Kraftfahrzeugführer offenbaren charakterliche Mängel, wenn sie Jagd auf Fußgänger machen. Ein solches Verhalten rechtfertigt nach Ansicht des Verwaltungsgerichts (VG) Berlin daher regelmäßig den Entzug der Fahrerlaubnis (Az.: VG 11 A 1198.03).

Der Kläger war bereits mehrfach verkehrsrechtlich auffällig geworden und wegen Nötigung zu einer Geldstrafe verurteilt worden, weil er mit seinem Fahrzeug auf andere Personen zugefahren war. Erneut auffällig wurde er, als zwei Fußgänger an einer Ampel bei für sie grünem Ampellicht die Straße überquerten. Der Kläger, der dort abbiegen wollte, versuchte zunächst, die Fußgänger mit seinem Kraftfahrzeug „aus dem Weg zu scheuchen“. Danach stellt er seinen Pkw ab und folgte den beiden Fußgängern in ein Geschäft. Dort versetzte er dem einen Fußgänger einen Faustschlag auf den Hinterkopf, dem anderen brach er durch Schläge die Nase.

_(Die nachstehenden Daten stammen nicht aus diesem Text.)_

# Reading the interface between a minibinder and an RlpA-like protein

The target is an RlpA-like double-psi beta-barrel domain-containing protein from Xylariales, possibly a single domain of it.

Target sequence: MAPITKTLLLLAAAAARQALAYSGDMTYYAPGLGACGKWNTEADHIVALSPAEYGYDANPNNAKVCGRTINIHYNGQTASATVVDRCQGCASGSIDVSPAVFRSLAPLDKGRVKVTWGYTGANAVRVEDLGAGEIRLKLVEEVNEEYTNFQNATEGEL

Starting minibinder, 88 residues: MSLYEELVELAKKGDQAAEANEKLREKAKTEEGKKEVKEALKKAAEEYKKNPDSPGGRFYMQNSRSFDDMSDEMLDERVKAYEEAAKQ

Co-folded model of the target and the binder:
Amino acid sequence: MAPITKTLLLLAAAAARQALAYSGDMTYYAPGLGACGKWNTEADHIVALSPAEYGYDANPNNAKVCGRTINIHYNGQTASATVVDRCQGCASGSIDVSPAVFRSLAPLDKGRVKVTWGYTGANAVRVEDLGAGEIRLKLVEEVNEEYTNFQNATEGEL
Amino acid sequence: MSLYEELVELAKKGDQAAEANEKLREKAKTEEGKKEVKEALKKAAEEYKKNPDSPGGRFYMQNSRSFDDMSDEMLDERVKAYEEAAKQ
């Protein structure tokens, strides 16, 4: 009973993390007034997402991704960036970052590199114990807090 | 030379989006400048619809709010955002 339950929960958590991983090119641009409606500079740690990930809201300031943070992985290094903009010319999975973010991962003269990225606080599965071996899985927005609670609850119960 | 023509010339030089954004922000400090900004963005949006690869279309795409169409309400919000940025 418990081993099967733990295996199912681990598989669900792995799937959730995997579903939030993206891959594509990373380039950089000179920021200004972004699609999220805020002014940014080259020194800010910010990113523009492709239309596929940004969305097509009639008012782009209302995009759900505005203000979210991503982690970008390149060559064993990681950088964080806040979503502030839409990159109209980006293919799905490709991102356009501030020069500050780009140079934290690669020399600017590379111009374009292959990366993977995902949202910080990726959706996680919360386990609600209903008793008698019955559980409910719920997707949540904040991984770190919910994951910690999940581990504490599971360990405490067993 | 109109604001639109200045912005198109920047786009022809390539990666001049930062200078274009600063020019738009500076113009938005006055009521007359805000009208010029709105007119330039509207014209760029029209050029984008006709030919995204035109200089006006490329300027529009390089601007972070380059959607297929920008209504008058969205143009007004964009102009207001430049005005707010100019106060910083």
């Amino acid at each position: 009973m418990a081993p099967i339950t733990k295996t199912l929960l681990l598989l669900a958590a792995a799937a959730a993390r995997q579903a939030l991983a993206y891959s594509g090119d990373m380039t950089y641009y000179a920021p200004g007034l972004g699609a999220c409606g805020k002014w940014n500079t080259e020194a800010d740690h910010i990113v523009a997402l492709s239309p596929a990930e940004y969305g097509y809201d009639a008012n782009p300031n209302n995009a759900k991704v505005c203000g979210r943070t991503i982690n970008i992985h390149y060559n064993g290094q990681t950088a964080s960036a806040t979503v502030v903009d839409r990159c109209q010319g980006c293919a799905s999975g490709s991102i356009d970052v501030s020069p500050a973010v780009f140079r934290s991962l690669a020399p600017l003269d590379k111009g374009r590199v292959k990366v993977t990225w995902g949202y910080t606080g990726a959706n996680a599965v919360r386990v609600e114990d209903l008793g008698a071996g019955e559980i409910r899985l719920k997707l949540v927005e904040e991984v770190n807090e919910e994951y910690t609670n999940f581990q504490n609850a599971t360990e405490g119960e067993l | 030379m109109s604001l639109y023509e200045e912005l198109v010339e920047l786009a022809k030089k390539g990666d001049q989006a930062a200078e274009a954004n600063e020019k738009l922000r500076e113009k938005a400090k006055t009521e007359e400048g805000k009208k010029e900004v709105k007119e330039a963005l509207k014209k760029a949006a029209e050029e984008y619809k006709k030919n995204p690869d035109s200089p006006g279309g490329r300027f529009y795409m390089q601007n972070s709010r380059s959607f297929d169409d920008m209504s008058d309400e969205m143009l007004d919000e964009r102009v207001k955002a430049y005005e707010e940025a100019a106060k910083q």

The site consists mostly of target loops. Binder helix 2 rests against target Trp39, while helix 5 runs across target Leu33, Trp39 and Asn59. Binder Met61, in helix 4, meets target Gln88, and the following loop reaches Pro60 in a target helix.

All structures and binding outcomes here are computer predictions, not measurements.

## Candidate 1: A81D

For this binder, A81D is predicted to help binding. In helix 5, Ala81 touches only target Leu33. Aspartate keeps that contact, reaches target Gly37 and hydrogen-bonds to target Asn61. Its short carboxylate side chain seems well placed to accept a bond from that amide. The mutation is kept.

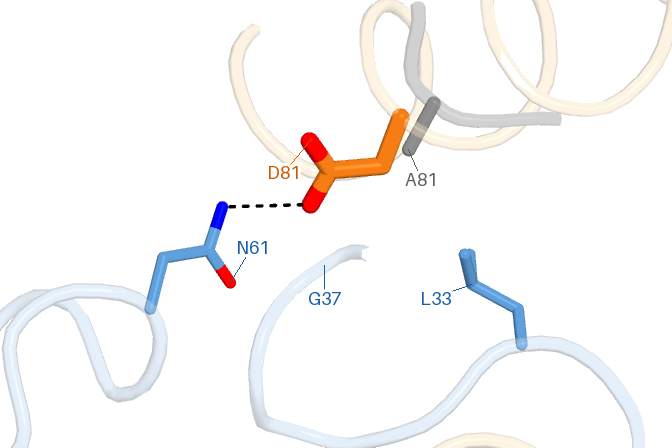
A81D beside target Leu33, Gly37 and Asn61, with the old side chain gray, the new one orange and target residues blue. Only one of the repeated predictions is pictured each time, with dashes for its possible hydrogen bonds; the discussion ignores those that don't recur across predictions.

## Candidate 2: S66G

Während er auf die Fußgänger einschlug, schrie er: „Ihr hattet rot, Ihr hattet rot!“.

Das VG bestätigte jetzt die Entscheidung der Straßenverkehrsbehörde, die dem Kläger aufgegeben hatte an einem straßenverkehrsrechtlichen Aufbauseminar teilzunehmen. Der Richter wies zugleich darauf hin, dass dem Kläger zwingend die Fahrerlaubnis zu entziehen sei, da er zum Führen von Kraftfahrzeugen absolut ungeeignet sei. Der Kläger stelle ein abschreckendes „Musterbeispiel“ eines Kraftfahrzeugführers dar, der rücksichtslos und aggressiv mit anderen Verkehrsteilnehmern umgehe und offenbar beim Führen eines Kraftfahrzeuges „animalische (Jagd-) Instinkte, ungezügelte Egoismen und Aggressionen“ auslebe. Dichte und Hektik des heutigen Straßenverkehrs stellten erhebliche Anforderungen an den einzelnen Kraftfahrzeugführer. Von diesen Anforderungen sei der Kläger so weit entfernt, dass erst nach einer langfristigen Therapie eine Prüfung sinnvoll sein werde, ob er in Zukunft einmal wieder als charakterlich geeignet angesehen werden könne.